[Items listed in a dataset]

***

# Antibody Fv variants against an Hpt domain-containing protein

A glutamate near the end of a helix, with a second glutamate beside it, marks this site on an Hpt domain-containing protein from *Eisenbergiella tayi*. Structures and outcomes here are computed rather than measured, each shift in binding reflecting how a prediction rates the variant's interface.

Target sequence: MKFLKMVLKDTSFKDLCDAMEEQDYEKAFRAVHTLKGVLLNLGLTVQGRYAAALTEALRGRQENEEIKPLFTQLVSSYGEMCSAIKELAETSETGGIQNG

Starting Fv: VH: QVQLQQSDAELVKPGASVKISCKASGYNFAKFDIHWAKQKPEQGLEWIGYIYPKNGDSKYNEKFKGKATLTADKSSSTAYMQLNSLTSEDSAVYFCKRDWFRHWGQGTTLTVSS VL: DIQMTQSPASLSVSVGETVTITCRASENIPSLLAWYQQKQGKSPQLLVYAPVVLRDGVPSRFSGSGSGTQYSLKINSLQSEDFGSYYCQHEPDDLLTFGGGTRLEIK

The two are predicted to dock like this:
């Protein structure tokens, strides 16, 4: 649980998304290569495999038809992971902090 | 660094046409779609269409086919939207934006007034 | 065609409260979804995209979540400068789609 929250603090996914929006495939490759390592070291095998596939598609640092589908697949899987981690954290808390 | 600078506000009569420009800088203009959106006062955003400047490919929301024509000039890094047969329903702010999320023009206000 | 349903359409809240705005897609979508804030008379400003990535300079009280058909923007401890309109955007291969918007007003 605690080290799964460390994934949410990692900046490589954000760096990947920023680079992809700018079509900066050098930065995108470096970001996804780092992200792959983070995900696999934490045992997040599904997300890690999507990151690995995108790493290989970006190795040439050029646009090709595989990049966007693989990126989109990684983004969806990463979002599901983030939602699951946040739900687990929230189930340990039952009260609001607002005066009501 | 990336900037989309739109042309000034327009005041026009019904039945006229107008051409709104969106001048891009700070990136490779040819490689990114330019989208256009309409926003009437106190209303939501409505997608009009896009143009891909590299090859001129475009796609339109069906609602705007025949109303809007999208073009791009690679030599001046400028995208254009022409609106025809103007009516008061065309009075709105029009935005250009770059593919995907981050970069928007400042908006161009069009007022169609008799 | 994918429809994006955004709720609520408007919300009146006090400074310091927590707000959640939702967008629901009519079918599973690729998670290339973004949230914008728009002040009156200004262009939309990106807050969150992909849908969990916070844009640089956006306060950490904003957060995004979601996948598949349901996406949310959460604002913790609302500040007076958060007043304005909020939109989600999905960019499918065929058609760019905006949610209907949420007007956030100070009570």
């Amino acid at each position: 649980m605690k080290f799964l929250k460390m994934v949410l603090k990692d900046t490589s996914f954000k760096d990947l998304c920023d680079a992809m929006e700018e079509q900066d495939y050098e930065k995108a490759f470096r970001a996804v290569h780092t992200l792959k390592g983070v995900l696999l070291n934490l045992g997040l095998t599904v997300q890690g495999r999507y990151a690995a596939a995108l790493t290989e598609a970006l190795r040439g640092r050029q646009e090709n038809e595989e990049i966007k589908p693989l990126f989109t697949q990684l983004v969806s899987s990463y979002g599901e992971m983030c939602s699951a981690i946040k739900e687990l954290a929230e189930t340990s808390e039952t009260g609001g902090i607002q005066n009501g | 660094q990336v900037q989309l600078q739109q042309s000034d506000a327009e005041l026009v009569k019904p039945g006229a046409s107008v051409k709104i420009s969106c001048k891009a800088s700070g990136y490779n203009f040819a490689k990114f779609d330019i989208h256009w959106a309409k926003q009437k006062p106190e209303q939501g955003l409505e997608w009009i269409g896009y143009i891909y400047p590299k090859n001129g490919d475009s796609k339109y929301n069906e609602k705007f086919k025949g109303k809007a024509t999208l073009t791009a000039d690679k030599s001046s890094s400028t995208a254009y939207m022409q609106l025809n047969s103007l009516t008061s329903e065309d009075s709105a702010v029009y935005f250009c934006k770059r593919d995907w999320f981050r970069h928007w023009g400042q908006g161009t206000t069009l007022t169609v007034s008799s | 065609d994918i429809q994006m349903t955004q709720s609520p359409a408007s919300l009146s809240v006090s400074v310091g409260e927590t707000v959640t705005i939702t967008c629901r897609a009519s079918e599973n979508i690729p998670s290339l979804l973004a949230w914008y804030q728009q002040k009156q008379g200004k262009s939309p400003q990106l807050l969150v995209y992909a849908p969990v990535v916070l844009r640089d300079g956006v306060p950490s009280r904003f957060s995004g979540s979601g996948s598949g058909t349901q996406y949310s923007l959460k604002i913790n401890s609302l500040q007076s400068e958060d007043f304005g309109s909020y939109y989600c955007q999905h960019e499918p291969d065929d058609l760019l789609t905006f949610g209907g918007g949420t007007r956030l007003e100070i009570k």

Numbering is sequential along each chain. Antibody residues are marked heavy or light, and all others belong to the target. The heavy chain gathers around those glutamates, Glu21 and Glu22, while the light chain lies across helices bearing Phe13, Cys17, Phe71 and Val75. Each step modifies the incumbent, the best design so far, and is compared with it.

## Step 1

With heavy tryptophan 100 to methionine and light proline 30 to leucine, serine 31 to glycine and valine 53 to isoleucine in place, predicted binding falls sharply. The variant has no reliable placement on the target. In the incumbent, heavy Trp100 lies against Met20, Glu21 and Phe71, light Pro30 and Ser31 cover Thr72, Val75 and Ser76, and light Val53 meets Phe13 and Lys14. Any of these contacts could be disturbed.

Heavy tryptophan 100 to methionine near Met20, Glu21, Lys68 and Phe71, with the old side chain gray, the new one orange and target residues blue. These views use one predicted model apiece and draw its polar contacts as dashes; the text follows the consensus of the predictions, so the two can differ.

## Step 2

***

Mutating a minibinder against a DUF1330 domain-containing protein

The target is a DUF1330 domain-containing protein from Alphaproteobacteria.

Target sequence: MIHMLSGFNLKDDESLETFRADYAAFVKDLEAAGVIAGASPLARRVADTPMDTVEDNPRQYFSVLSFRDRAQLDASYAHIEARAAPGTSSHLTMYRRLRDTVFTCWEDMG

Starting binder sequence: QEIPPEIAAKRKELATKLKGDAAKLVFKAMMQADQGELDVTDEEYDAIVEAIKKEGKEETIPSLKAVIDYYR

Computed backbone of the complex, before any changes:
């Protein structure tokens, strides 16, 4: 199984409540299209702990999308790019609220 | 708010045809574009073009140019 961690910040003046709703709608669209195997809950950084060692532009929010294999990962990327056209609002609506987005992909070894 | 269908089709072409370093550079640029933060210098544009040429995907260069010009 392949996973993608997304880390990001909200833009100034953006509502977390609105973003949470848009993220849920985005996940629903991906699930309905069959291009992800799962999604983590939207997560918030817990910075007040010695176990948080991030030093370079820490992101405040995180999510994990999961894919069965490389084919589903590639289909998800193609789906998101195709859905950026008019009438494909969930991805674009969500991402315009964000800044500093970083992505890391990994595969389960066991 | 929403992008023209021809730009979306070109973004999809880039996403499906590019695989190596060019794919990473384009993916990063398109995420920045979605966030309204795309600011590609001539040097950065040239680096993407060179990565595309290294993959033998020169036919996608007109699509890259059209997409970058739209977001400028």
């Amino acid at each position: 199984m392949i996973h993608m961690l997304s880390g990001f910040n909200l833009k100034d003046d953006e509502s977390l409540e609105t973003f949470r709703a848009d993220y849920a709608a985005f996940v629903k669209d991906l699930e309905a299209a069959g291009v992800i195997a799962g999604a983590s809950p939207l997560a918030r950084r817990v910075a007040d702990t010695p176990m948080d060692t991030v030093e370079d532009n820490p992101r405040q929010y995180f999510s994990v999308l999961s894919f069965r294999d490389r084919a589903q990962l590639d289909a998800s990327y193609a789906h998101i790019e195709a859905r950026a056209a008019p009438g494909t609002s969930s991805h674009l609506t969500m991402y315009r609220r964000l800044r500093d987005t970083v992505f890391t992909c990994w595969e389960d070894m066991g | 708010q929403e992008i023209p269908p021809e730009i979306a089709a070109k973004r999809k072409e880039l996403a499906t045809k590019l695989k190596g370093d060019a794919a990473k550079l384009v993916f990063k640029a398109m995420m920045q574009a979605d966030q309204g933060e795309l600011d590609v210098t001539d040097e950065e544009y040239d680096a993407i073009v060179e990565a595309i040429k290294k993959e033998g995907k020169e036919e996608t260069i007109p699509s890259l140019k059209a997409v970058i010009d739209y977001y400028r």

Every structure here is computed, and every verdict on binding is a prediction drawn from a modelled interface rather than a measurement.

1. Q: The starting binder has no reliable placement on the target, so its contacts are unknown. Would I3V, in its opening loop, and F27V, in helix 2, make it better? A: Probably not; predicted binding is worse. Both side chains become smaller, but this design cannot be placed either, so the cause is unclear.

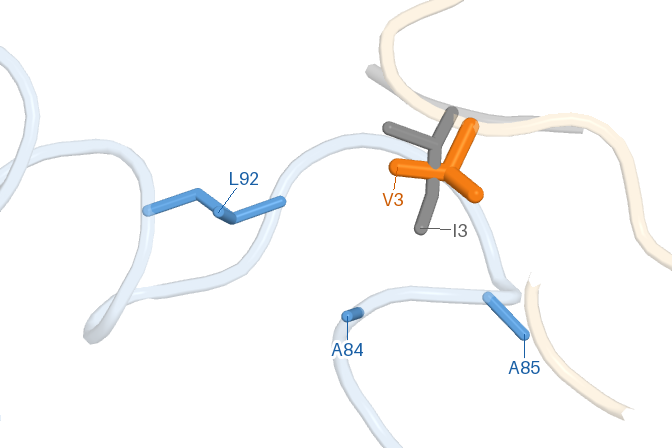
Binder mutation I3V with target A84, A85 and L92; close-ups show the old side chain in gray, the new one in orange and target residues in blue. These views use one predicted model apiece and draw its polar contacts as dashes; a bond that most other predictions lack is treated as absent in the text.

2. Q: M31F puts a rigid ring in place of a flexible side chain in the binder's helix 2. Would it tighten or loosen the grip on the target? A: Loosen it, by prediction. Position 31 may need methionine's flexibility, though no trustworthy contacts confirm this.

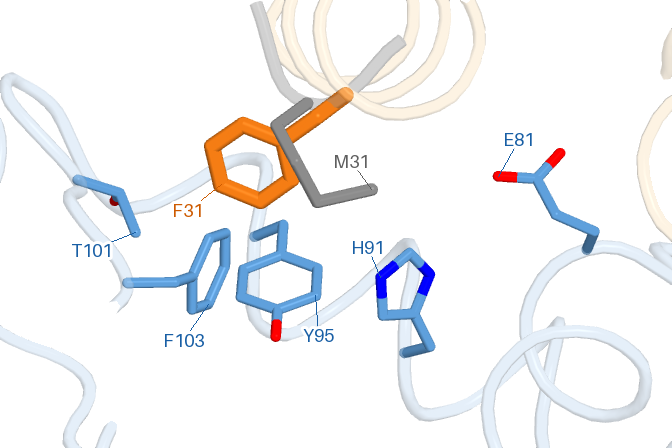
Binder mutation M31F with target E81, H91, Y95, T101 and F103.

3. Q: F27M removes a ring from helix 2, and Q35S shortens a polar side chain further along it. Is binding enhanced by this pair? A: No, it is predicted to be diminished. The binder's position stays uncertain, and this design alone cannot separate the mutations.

***

_Task item_
In the data above, find the line with "Every structure here" and the line with "2. Q: M31F puts". Please copy exactly those two lines and every line between them, but not the pictures.

_Response below_
Every structure here is computed, and every verdict on binding is a prediction drawn from a modelled interface rather than a measurement.

1. Q: The starting binder has no reliable placement on the target, so its contacts are unknown. Would I3V, in its opening loop, and F27V, in helix 2, make it better? A: Probably not; predicted binding is worse. Both side chains become smaller, but this design cannot be placed either, so the cause is unclear.

Binder mutation I3V with target A84, A85 and L92; close-ups show the old side chain in gray, the new one in orange and target residues in blue. These views use one predicted model apiece and draw its polar contacts as dashes; a bond that most other predictions lack is treated as absent in the text.

2. Q: M31F puts a rigid ring in place of a flexible side chain in the binder's helix 2. Would it tighten or loosen the grip on the target? A: Loosen it, by prediction. Position 31 may need methionine's flexibility, though no trustworthy contacts confirm this.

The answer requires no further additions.